CDK-Mediator and FBXL19 cooperate in the induction of developmental genes by promoting regulatory interactions [Native ChIP-seq]

Appropriate developmental gene regulation relies on the capacity of gene promoters to integrate inputs from distal regulatory elements, yet how this is achieved remains poorly understood. In embryonic stem cells (ESCs), a subset of silent developmental gene promoters are primed for activation by FBXL19, a CpG island binding protein, through its capacity to recruit CDK-Mediator. How mechanistically these proteins function together to prime genes for activation during differentiation is unknown. Here we discover that in mouse ESCs FBXL19 and CDK-Mediator support long-range interactions between silent gene promoters that rely on FBXL19 for their induction during differentiation and gene regulatory elements. During gene induction, these distal regulatory elements behave in an atypical manner, in that the majority do not acquire histone H3 lysine 27 acetylation and no longer interact with their target gene promoter following gene activation. Despite these atypical features, we demonstrate by targeted deletions that these distal elements are required for appropriate gene induction during differentiation.
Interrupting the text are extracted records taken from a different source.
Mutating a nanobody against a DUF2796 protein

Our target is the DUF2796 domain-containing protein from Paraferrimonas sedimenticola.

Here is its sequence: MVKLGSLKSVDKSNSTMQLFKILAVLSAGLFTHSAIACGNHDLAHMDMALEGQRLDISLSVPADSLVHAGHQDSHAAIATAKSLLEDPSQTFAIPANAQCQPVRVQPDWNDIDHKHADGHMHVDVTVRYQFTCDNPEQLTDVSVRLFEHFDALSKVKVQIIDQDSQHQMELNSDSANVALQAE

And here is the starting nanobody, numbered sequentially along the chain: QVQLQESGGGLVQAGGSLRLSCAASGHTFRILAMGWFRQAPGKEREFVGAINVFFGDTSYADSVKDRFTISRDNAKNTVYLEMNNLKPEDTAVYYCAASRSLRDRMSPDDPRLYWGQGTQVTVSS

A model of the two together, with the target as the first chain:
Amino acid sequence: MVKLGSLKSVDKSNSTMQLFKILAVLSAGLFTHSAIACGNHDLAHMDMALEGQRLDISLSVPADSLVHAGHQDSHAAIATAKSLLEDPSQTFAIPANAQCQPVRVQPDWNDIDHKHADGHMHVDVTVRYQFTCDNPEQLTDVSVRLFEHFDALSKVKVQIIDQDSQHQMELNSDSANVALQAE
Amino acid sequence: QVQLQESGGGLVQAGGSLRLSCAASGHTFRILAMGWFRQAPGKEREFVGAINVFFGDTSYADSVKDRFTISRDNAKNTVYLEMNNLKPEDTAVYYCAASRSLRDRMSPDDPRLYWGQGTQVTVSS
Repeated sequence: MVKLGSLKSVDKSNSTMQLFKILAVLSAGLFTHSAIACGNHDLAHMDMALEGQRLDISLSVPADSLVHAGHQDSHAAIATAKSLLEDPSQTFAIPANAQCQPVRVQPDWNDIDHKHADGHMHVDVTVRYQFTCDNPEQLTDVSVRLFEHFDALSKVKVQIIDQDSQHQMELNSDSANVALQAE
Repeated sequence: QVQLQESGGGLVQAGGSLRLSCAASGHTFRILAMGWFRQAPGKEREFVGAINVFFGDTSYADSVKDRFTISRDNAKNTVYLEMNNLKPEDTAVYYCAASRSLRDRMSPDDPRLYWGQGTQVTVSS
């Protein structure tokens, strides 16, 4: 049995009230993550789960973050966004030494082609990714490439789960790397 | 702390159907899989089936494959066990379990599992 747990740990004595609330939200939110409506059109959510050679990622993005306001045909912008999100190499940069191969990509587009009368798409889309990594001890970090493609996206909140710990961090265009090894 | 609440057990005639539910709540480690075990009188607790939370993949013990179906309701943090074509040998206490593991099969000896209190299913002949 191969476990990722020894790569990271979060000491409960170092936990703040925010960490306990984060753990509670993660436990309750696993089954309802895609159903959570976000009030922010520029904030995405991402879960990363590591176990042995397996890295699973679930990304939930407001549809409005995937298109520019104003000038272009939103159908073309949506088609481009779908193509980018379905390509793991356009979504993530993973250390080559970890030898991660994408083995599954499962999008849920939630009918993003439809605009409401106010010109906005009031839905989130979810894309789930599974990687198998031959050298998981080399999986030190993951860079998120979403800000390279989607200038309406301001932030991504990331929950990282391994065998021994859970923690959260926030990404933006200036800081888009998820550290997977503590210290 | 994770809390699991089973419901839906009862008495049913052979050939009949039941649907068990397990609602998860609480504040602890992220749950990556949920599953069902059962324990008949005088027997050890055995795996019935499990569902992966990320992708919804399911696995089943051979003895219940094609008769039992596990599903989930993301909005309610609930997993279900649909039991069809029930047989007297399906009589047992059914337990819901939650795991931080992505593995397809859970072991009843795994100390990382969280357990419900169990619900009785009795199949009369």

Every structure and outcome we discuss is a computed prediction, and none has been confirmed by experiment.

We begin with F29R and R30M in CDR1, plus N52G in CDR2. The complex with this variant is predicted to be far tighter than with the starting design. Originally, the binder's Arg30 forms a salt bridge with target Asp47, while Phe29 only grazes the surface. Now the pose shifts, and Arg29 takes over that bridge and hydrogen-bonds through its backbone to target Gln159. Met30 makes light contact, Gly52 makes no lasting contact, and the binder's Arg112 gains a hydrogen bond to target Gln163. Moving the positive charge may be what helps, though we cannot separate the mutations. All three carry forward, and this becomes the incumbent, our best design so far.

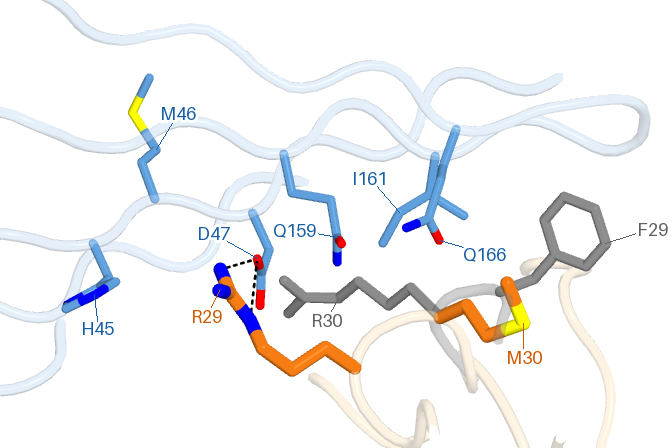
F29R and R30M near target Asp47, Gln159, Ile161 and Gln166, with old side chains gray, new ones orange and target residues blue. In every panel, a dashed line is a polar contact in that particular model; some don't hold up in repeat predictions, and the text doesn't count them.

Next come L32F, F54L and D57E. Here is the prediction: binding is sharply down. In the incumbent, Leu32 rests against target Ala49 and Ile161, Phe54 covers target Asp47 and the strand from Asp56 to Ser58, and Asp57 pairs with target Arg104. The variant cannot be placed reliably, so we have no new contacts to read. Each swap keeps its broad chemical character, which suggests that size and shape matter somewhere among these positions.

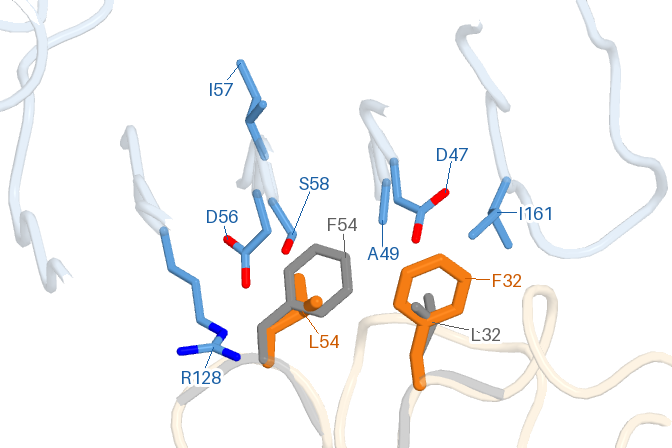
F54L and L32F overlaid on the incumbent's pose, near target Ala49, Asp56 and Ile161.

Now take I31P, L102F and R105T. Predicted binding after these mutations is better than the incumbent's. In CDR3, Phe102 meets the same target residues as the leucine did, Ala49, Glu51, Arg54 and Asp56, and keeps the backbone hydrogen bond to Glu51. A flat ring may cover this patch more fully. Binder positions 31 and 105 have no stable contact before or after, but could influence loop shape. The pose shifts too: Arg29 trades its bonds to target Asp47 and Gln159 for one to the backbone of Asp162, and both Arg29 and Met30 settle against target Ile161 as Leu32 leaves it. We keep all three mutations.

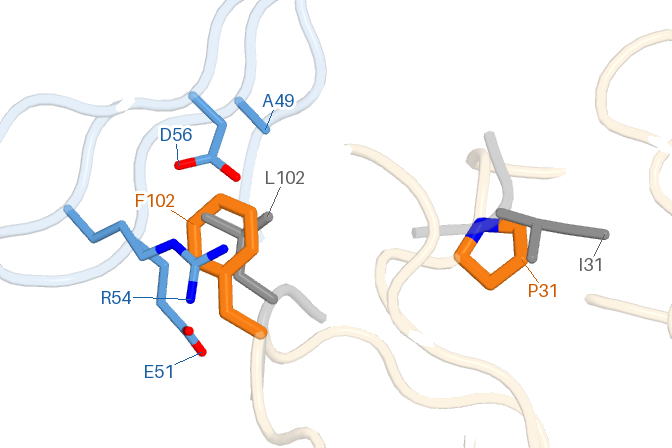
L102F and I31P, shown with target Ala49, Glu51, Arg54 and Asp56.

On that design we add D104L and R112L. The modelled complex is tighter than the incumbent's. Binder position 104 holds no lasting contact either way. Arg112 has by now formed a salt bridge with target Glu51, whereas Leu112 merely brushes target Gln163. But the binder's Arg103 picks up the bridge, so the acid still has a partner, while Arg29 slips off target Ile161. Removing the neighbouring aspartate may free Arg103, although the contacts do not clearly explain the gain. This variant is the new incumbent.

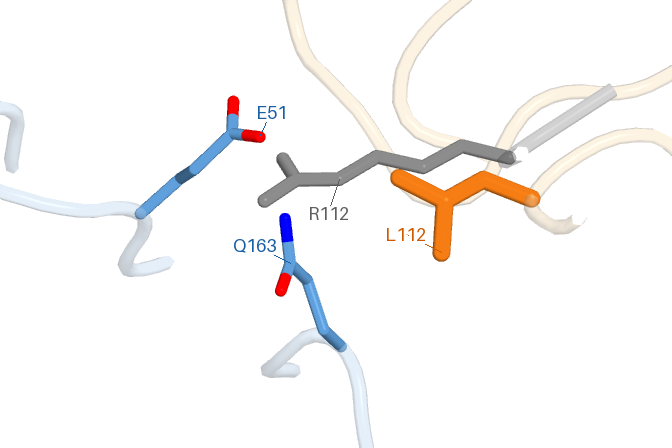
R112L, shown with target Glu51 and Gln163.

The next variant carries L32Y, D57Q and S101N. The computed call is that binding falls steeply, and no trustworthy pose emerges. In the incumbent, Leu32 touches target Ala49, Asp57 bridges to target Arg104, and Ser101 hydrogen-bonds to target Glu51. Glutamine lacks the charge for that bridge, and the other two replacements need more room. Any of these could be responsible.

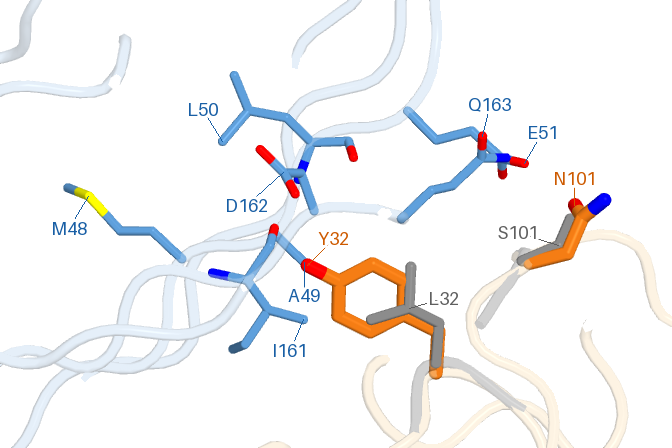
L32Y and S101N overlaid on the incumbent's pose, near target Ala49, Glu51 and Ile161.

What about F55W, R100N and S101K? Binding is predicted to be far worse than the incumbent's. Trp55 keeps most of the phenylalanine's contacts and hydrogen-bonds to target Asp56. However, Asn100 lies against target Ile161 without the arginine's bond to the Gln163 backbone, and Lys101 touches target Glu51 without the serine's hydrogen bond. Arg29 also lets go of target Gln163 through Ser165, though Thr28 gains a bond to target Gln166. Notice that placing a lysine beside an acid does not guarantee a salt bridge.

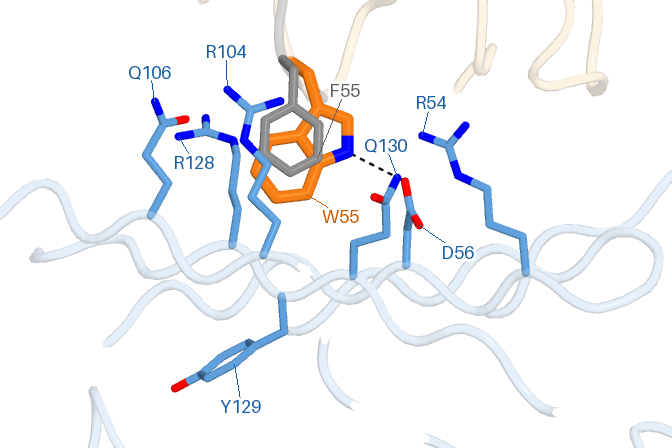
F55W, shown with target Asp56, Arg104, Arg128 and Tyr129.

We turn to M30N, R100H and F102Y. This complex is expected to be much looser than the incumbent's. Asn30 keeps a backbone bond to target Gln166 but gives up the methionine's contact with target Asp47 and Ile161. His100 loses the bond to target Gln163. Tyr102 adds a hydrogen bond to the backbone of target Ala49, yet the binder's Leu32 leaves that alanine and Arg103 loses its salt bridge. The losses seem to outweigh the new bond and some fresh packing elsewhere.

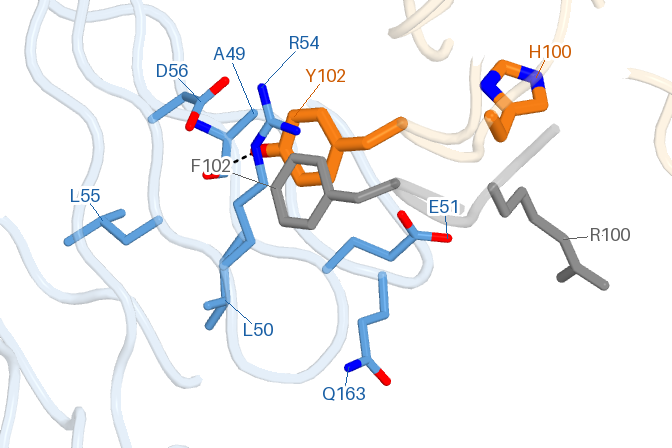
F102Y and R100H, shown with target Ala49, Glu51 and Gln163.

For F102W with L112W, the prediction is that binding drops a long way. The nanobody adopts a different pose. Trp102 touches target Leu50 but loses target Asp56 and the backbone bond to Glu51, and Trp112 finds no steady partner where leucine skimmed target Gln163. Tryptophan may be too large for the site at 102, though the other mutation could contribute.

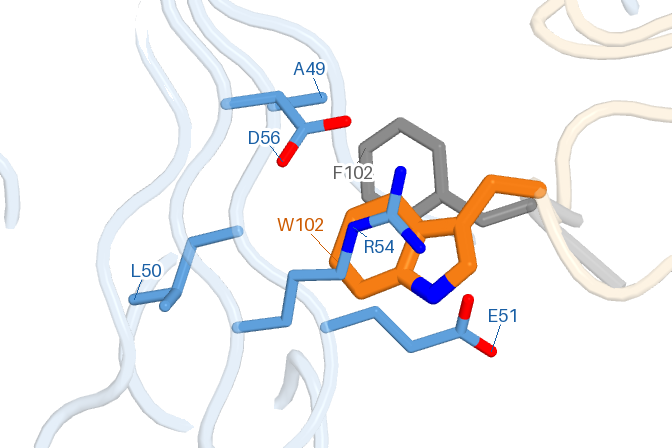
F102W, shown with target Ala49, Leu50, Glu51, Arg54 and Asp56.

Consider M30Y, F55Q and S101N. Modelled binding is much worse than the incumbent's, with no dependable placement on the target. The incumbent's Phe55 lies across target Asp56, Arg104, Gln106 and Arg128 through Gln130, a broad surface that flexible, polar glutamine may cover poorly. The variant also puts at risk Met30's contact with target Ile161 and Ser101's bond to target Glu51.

Together these discoveries demonstrate that CpG-island associated gene promoters can prime genes for activation by communicating with atypical distal gene regulatory elements to achieve appropriate gene expression. E14 mouse embryonic stem cells were profiled for H3K4me1 using native ChIP-seq before and after RA treatment

恰当的发育基因调控依赖于基因启动子整合远端调控元件输入信号的能力，但其具体实现机制至今仍不甚明晰。在胚胎干细胞（ESCs）中，一类沉默的发育基因启动子可通过FBXL19——一种CpG岛结合蛋白——招募CDK-Mediator的特性，被预激活以响应后续激活。目前学界尚未明确这些蛋白质在分化过程中协同预激活基因的具体分子机制。本研究在小鼠胚胎干细胞中发现，FBXL19与CDK-Mediator可介导一类在分化过程中依赖FBXL19完成诱导的沉默基因启动子，与其远端调控元件之间形成长距离相互作用。在基因诱导阶段，这类远端调控元件表现出非典型特征：绝大多数不会发生组蛋白H3赖氨酸27乙酰化（H3K27ac），且在基因激活后不再与其靶基因启动子发生相互作用。尽管存在这些非典型特性，我们通过靶向敲除实验证实，这类远端调控元件对于分化过程中正常的基因诱导不可或缺。综上，本研究表明，与CpG岛相关的基因启动子可通过与非典型远端调控元件进行通信，实现基因的预激活以达成恰当的基因表达模式。本研究采用天然染色质免疫共沉淀测序（native ChIP-seq）技术，对经视黄酸（RA）处理前后的E14小鼠胚胎干细胞的组蛋白H3赖氨酸4单甲基化（H3K4me1）进行了检测分析。